Marcos Durán Más de 10 mil niños y niñas asesinados, 7 millones de niños y jóvenes que ni estudian ni trabajan. Este es su saldo brutal que muy pronto nos cobrará factura

La novela “El Guardián entre el Centeno”, del escritor estadounidense J.D. Salinger, tiene como personaje central a Holden Caulfield, un adolescente deprimido que narra sus vivencias en Nueva York tras ser expulsado de la exclusiva escuela Pencey Prep. Narrador y protagonista, Caulfield es un joven en transición a la madurez que, atrincherado en una supuesta indiferencia, intenta mantener la inocencia de un niño, colisionando contra un muro de falsedades y formalidades que no es capaz de asumir ni está dispuesto a hacerlo.

Para millones de jóvenes la novela se convirtió en un libro de culto que a 60 años de su publicación ha vendido más de 65 millones de ejemplares.

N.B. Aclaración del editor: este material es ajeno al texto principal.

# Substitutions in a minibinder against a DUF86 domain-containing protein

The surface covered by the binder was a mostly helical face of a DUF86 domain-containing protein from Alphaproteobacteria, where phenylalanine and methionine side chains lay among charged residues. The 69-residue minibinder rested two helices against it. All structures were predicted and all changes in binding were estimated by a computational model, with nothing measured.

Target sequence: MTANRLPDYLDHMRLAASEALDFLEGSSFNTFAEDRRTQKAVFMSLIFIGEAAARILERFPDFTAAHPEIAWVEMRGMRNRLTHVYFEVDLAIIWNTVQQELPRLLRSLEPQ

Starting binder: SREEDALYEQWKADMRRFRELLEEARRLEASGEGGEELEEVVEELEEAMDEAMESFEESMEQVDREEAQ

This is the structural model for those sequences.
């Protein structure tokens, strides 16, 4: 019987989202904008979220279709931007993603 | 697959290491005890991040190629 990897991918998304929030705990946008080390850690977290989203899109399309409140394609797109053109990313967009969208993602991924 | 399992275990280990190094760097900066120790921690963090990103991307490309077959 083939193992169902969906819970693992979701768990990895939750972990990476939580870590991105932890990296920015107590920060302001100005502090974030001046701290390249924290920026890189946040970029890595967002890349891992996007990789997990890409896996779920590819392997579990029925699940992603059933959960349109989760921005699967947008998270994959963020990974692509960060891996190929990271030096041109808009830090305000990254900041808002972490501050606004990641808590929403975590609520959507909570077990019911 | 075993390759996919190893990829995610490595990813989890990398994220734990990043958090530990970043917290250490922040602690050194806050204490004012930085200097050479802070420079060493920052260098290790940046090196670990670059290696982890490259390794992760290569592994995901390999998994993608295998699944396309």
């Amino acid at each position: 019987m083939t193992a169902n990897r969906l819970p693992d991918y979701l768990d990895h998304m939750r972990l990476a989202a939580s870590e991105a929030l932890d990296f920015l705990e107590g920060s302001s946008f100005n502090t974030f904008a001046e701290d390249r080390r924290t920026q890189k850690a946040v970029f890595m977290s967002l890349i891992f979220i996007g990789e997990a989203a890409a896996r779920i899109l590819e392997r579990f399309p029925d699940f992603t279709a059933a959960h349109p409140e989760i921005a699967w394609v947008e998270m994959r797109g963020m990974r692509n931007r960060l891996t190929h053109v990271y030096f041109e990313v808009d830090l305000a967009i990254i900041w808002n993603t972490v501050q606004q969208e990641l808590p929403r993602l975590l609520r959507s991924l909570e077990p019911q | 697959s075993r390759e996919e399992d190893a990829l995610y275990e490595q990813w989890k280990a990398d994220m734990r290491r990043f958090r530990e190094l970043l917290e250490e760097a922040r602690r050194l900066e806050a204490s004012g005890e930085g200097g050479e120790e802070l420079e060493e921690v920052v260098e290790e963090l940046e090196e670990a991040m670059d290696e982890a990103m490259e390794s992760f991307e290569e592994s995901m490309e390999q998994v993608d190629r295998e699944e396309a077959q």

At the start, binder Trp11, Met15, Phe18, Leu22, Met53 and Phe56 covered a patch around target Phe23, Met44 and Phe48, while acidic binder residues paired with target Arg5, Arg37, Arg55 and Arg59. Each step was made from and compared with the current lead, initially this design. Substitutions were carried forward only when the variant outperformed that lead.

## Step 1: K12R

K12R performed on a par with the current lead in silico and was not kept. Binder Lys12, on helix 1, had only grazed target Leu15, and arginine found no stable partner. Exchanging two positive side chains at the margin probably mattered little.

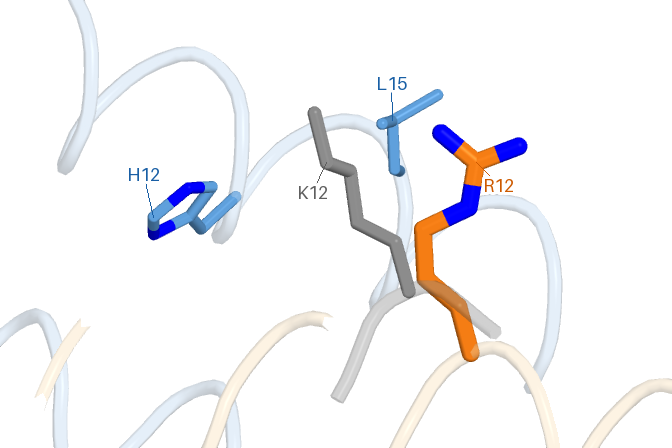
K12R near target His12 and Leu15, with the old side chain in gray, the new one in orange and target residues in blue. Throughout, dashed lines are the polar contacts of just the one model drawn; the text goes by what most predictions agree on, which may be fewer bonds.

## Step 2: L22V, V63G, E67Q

Se trata de una novela magnifica que convoca la existencia, el espacio y el tiempo en un corto paseo por Manhattan. La frase de Caulfield en la novela: “¿a dónde van los patos en invierno?”, refiriéndose a los patos del lago del Central Park de Nueva York, no es más que un grito de libertad. Y es que millones de personas que la han leído se hacen la misma pregunta, y lo que sabemos es que van al centro del lago. Allí donde el agua jamás llega a congelarse. J.D. Salinger no construye su obra sobre una rebeldía sin sentido, sino sobre una crítica orientada a alcanzar una mayor humanidad.

En mayo pasado, el Fondo para las Naciones Unidas para la Infancia (Unicef) en México, presentó su informe anual donde detalla la situación que atraviesa la infancia mexicana con datos aterradores. Le doy dos datos: entre 2010 y 2017, 10 mil 547 niños y niñas y adolescentes fueron asesinados. Pero no es todo, la propia Unicef reveló que más de la mitad (51 por ciento) de la población infantil y adolescente vive en la pobreza: 1 de cada 2 niños, niñas y adolescentes en México son pobres y 2 de cada 10 están en pobreza extrema.

El reporte señala que en 2018, 10 mil 831 niños, niñas y adolescentes mexicanos fueron repatriados desde Estados Unidos y que hay 39.2 millones de niños, niñas y adolescentes, de los cuales 63 por ciento de entre uno y 14 años han sufrido algún tipo de violencia, y 18 por ciento de cinco años de edad no tienen un adecuado nivel de desarrollo.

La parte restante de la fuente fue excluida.